▶ **MATERIAL FOR THE TASK**:
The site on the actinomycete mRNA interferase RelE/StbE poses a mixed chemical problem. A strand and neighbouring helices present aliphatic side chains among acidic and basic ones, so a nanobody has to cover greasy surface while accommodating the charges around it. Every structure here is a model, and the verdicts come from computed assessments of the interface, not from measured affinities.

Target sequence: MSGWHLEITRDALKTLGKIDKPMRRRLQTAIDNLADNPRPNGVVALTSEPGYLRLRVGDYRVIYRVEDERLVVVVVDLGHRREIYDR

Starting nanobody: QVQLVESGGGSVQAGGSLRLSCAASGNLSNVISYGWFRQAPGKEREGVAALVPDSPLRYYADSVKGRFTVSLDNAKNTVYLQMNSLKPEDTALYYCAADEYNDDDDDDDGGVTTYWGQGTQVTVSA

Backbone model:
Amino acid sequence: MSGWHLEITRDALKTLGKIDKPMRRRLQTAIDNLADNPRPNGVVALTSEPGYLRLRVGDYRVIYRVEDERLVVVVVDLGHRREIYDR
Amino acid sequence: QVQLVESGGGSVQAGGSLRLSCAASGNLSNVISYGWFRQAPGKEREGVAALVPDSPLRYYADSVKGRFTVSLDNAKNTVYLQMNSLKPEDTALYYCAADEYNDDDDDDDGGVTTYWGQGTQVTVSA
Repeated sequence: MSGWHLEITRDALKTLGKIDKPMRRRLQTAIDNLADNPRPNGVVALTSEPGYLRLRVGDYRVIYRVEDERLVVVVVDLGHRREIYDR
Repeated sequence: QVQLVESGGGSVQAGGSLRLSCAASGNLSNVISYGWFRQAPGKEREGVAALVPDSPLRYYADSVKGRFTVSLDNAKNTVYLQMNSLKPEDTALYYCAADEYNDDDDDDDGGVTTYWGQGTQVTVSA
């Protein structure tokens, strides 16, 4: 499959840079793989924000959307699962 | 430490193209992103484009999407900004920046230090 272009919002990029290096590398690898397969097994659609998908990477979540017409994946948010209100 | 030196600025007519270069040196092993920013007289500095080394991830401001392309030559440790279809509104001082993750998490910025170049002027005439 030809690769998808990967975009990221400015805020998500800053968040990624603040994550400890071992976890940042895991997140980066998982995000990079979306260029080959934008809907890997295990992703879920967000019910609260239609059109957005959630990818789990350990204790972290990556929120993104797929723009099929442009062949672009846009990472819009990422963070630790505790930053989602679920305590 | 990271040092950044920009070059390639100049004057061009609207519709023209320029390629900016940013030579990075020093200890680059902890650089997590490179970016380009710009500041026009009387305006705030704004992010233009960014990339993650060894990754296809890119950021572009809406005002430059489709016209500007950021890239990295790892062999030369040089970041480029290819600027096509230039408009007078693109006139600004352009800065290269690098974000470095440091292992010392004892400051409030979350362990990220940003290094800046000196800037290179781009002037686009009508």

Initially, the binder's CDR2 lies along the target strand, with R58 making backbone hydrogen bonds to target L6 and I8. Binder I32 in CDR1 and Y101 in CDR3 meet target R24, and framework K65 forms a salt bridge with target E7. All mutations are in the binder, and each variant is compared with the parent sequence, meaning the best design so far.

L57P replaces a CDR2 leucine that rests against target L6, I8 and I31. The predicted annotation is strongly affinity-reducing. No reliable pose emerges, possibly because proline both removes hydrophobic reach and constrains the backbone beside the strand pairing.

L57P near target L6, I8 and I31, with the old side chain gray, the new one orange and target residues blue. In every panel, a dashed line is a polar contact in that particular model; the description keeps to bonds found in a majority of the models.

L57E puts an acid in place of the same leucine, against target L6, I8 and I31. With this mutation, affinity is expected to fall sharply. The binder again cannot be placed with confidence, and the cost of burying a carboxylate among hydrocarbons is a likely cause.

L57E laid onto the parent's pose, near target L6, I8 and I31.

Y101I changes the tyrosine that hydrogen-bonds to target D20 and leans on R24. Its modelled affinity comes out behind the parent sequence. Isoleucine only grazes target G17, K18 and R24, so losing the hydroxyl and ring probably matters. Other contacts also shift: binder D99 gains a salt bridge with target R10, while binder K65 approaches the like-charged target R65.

▶ **TASK STATEMENT**:
Using the records above, copy exactly the lines from the one containing "L57P replaces a" through the last, inclusive, and nothing else.

▶ **RESULT OF THIS TASK**:
L57P replaces a CDR2 leucine that rests against target L6, I8 and I31. The predicted annotation is strongly affinity-reducing. No reliable pose emerges, possibly because proline both removes hydrophobic reach and constrains the backbone beside the strand pairing.

L57P near target L6, I8 and I31, with the old side chain gray, the new one orange and target residues blue. In every panel, a dashed line is a polar contact in that particular model; the description keeps to bonds found in a majority of the models.

L57E puts an acid in place of the same leucine, against target L6, I8 and I31. With this mutation, affinity is expected to fall sharply. The binder again cannot be placed with confidence, and the cost of burying a carboxylate among hydrocarbons is a likely cause.

L57E laid onto the parent's pose, near target L6, I8 and I31.

Y101I changes the tyrosine that hydrogen-bonds to target D20 and leans on R24. Its modelled affinity comes out behind the parent sequence. Isoleucine only grazes target G17, K18 and R24, so losing the hydroxyl and ring probably matters. Other contacts also shift: binder D99 gains a salt bridge with target R10, while binder K65 approaches the like-charged target R65.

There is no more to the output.